BRIEF: The complete listing that follows is to be set down again, exactly as it appears.
━━━━━ DATA
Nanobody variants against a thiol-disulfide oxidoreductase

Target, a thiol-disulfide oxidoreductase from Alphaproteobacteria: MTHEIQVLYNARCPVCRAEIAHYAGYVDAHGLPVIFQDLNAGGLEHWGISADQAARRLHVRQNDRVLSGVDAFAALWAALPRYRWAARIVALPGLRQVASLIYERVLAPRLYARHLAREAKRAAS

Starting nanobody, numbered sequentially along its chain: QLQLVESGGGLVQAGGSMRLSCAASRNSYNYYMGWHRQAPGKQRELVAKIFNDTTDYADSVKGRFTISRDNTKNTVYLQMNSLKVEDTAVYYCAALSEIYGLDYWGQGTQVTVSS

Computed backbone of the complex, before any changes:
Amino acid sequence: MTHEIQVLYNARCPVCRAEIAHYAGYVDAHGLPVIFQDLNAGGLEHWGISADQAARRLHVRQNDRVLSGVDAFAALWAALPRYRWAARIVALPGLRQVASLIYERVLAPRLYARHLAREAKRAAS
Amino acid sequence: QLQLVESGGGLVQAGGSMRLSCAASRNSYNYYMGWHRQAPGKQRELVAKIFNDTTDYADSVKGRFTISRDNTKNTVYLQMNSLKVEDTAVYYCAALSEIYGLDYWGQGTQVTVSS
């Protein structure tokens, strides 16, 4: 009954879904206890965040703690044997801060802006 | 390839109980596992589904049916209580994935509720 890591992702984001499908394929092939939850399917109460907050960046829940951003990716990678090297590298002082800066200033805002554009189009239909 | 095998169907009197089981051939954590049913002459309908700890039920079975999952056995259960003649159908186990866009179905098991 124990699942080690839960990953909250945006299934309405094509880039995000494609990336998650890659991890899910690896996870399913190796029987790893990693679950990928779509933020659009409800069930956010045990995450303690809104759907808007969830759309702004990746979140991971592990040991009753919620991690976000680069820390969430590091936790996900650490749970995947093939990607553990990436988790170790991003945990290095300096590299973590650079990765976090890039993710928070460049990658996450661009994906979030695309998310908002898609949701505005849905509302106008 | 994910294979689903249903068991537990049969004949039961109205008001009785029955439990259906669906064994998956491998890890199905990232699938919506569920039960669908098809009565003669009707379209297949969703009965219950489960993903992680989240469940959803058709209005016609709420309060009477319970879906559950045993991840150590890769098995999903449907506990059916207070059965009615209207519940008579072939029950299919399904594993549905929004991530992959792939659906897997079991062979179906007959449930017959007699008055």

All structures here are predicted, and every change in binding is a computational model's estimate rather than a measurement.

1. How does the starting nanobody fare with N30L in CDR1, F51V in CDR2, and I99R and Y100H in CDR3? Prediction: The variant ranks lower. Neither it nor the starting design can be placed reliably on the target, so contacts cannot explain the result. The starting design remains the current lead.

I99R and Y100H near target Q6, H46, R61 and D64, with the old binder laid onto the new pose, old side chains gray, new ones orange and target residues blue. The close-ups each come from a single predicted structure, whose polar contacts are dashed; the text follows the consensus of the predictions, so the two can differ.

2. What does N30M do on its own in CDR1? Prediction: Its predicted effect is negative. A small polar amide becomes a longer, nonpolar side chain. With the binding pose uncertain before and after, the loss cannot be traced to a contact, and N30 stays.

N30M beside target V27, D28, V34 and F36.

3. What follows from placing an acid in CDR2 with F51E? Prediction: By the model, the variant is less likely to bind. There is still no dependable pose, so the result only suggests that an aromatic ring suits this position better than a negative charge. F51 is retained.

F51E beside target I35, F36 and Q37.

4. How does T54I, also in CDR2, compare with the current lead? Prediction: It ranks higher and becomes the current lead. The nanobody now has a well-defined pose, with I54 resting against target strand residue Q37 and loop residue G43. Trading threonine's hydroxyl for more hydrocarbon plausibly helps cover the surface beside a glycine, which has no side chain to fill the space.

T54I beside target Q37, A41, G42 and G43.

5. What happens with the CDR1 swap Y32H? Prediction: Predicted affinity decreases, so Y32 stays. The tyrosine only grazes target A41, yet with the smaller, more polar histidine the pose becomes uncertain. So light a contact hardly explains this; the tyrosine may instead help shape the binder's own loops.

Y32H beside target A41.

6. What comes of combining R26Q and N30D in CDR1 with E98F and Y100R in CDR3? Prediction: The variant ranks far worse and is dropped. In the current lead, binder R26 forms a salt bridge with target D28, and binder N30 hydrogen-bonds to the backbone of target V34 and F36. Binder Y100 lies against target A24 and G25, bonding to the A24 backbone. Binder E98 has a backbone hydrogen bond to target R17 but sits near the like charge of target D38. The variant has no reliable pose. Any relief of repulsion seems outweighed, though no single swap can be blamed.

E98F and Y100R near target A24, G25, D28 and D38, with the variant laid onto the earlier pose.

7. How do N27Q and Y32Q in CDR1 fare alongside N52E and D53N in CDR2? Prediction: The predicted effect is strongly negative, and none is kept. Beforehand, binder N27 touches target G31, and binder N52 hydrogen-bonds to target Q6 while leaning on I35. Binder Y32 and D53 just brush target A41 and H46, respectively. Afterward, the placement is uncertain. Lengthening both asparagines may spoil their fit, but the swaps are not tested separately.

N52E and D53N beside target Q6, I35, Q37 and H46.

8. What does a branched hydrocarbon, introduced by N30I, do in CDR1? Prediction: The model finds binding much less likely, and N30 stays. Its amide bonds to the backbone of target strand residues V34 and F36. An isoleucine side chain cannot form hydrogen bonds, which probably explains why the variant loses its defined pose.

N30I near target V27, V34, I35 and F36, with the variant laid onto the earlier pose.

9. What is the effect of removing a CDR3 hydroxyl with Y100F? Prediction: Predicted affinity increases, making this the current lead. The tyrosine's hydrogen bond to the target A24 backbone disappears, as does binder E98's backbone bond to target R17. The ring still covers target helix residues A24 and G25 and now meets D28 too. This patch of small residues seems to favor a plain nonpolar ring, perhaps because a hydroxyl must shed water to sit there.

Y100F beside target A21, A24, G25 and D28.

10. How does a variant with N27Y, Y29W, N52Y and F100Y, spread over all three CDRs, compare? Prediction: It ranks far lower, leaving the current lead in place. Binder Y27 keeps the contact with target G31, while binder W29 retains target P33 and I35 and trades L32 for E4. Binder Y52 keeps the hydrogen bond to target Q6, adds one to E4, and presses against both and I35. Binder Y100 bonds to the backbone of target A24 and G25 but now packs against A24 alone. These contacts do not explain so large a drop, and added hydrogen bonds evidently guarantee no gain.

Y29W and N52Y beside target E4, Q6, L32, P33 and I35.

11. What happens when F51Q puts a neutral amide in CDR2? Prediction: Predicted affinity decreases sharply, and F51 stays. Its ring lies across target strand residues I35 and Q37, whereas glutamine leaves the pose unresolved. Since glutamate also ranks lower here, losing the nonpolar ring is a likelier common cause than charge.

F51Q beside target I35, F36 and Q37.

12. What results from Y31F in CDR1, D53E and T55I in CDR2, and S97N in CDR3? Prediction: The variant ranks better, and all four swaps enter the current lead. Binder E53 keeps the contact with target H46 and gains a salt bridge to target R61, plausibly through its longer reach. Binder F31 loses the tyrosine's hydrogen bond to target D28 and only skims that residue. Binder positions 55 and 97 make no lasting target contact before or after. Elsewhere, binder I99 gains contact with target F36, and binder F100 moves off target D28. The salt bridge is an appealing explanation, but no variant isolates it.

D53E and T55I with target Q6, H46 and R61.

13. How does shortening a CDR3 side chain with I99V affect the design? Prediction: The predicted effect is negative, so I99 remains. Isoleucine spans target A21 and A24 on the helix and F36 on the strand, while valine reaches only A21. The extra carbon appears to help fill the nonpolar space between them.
━━━━━━━━━━
OUTPUT FOR THIS EXERCISE:
Nanobody variants against a thiol-disulfide oxidoreductase

Target, a thiol-disulfide oxidoreductase from Alphaproteobacteria: MTHEIQVLYNARCPVCRAEIAHYAGYVDAHGLPVIFQDLNAGGLEHWGISADQAARRLHVRQNDRVLSGVDAFAALWAALPRYRWAARIVALPGLRQVASLIYERVLAPRLYARHLAREAKRAAS

Starting nanobody, numbered sequentially along its chain: QLQLVESGGGLVQAGGSMRLSCAASRNSYNYYMGWHRQAPGKQRELVAKIFNDTTDYADSVKGRFTISRDNTKNTVYLQMNSLKVEDTAVYYCAALSEIYGLDYWGQGTQVTVSS

Computed backbone of the complex, before any changes:
Amino acid sequence: MTHEIQVLYNARCPVCRAEIAHYAGYVDAHGLPVIFQDLNAGGLEHWGISADQAARRLHVRQNDRVLSGVDAFAALWAALPRYRWAARIVALPGLRQVASLIYERVLAPRLYARHLAREAKRAAS
Amino acid sequence: QLQLVESGGGLVQAGGSMRLSCAASRNSYNYYMGWHRQAPGKQRELVAKIFNDTTDYADSVKGRFTISRDNTKNTVYLQMNSLKVEDTAVYYCAALSEIYGLDYWGQGTQVTVSS
């Protein structure tokens, strides 16, 4: 009954879904206890965040703690044997801060802006 | 390839109980596992589904049916209580994935509720 890591992702984001499908394929092939939850399917109460907050960046829940951003990716990678090297590298002082800066200033805002554009189009239909 | 095998169907009197089981051939954590049913002459309908700890039920079975999952056995259960003649159908186990866009179905098991 124990699942080690839960990953909250945006299934309405094509880039995000494609990336998650890659991890899910690896996870399913190796029987790893990693679950990928779509933020659009409800069930956010045990995450303690809104759907808007969830759309702004990746979140991971592990040991009753919620991690976000680069820390969430590091936790996900650490749970995947093939990607553990990436988790170790991003945990290095300096590299973590650079990765976090890039993710928070460049990658996450661009994906979030695309998310908002898609949701505005849905509302106008 | 994910294979689903249903068991537990049969004949039961109205008001009785029955439990259906669906064994998956491998890890199905990232699938919506569920039960669908098809009565003669009707379209297949969703009965219950489960993903992680989240469940959803058709209005016609709420309060009477319970879906559950045993991840150590890769098995999903449907506990059916207070059965009615209207519940008579072939029950299919399904594993549905929004991530992959792939659906897997079991062979179906007959449930017959007699008055």

All structures here are predicted, and every change in binding is a computational model's estimate rather than a measurement.

1. How does the starting nanobody fare with N30L in CDR1, F51V in CDR2, and I99R and Y100H in CDR3? Prediction: The variant ranks lower. Neither it nor the starting design can be placed reliably on the target, so contacts cannot explain the result. The starting design remains the current lead.

I99R and Y100H near target Q6, H46, R61 and D64, with the old binder laid onto the new pose, old side chains gray, new ones orange and target residues blue. The close-ups each come from a single predicted structure, whose polar contacts are dashed; the text follows the consensus of the predictions, so the two can differ.

2. What does N30M do on its own in CDR1? Prediction: Its predicted effect is negative. A small polar amide becomes a longer, nonpolar side chain. With the binding pose uncertain before and after, the loss cannot be traced to a contact, and N30 stays.

N30M beside target V27, D28, V34 and F36.

3. What follows from placing an acid in CDR2 with F51E? Prediction: By the model, the variant is less likely to bind. There is still no dependable pose, so the result only suggests that an aromatic ring suits this position better than a negative charge. F51 is retained.

F51E beside target I35, F36 and Q37.

4. How does T54I, also in CDR2, compare with the current lead? Prediction: It ranks higher and becomes the current lead. The nanobody now has a well-defined pose, with I54 resting against target strand residue Q37 and loop residue G43. Trading threonine's hydroxyl for more hydrocarbon plausibly helps cover the surface beside a glycine, which has no side chain to fill the space.

T54I beside target Q37, A41, G42 and G43.

5. What happens with the CDR1 swap Y32H? Prediction: Predicted affinity decreases, so Y32 stays. The tyrosine only grazes target A41, yet with the smaller, more polar histidine the pose becomes uncertain. So light a contact hardly explains this; the tyrosine may instead help shape the binder's own loops.

Y32H beside target A41.

6. What comes of combining R26Q and N30D in CDR1 with E98F and Y100R in CDR3? Prediction: The variant ranks far worse and is dropped. In the current lead, binder R26 forms a salt bridge with target D28, and binder N30 hydrogen-bonds to the backbone of target V34 and F36. Binder Y100 lies against target A24 and G25, bonding to the A24 backbone. Binder E98 has a backbone hydrogen bond to target R17 but sits near the like charge of target D38. The variant has no reliable pose. Any relief of repulsion seems outweighed, though no single swap can be blamed.

E98F and Y100R near target A24, G25, D28 and D38, with the variant laid onto the earlier pose.

7. How do N27Q and Y32Q in CDR1 fare alongside N52E and D53N in CDR2? Prediction: The predicted effect is strongly negative, and none is kept. Beforehand, binder N27 touches target G31, and binder N52 hydrogen-bonds to target Q6 while leaning on I35. Binder Y32 and D53 just brush target A41 and H46, respectively. Afterward, the placement is uncertain. Lengthening both asparagines may spoil their fit, but the swaps are not tested separately.

N52E and D53N beside target Q6, I35, Q37 and H46.

8. What does a branched hydrocarbon, introduced by N30I, do in CDR1? Prediction: The model finds binding much less likely, and N30 stays. Its amide bonds to the backbone of target strand residues V34 and F36. An isoleucine side chain cannot form hydrogen bonds, which probably explains why the variant loses its defined pose.

N30I near target V27, V34, I35 and F36, with the variant laid onto the earlier pose.

9. What is the effect of removing a CDR3 hydroxyl with Y100F? Prediction: Predicted affinity increases, making this the current lead. The tyrosine's hydrogen bond to the target A24 backbone disappears, as does binder E98's backbone bond to target R17. The ring still covers target helix residues A24 and G25 and now meets D28 too. This patch of small residues seems to favor a plain nonpolar ring, perhaps because a hydroxyl must shed water to sit there.

Y100F beside target A21, A24, G25 and D28.

10. How does a variant with N27Y, Y29W, N52Y and F100Y, spread over all three CDRs, compare? Prediction: It ranks far lower, leaving the current lead in place. Binder Y27 keeps the contact with target G31, while binder W29 retains target P33 and I35 and trades L32 for E4. Binder Y52 keeps the hydrogen bond to target Q6, adds one to E4, and presses against both and I35. Binder Y100 bonds to the backbone of target A24 and G25 but now packs against A24 alone. These contacts do not explain so large a drop, and added hydrogen bonds evidently guarantee no gain.

Y29W and N52Y beside target E4, Q6, L32, P33 and I35.

11. What happens when F51Q puts a neutral amide in CDR2? Prediction: Predicted affinity decreases sharply, and F51 stays. Its ring lies across target strand residues I35 and Q37, whereas glutamine leaves the pose unresolved. Since glutamate also ranks lower here, losing the nonpolar ring is a likelier common cause than charge.

F51Q beside target I35, F36 and Q37.

12. What results from Y31F in CDR1, D53E and T55I in CDR2, and S97N in CDR3? Prediction: The variant ranks better, and all four swaps enter the current lead. Binder E53 keeps the contact with target H46 and gains a salt bridge to target R61, plausibly through its longer reach. Binder F31 loses the tyrosine's hydrogen bond to target D28 and only skims that residue. Binder positions 55 and 97 make no lasting target contact before or after. Elsewhere, binder I99 gains contact with target F36, and binder F100 moves off target D28. The salt bridge is an appealing explanation, but no variant isolates it.

D53E and T55I with target Q6, H46 and R61.

13. How does shortening a CDR3 side chain with I99V affect the design? Prediction: The predicted effect is negative, so I99 remains. Isoleucine spans target A21 and A24 on the helix and F36 on the strand, while valine reaches only A21. The extra carbon appears to help fill the nonpolar space between them.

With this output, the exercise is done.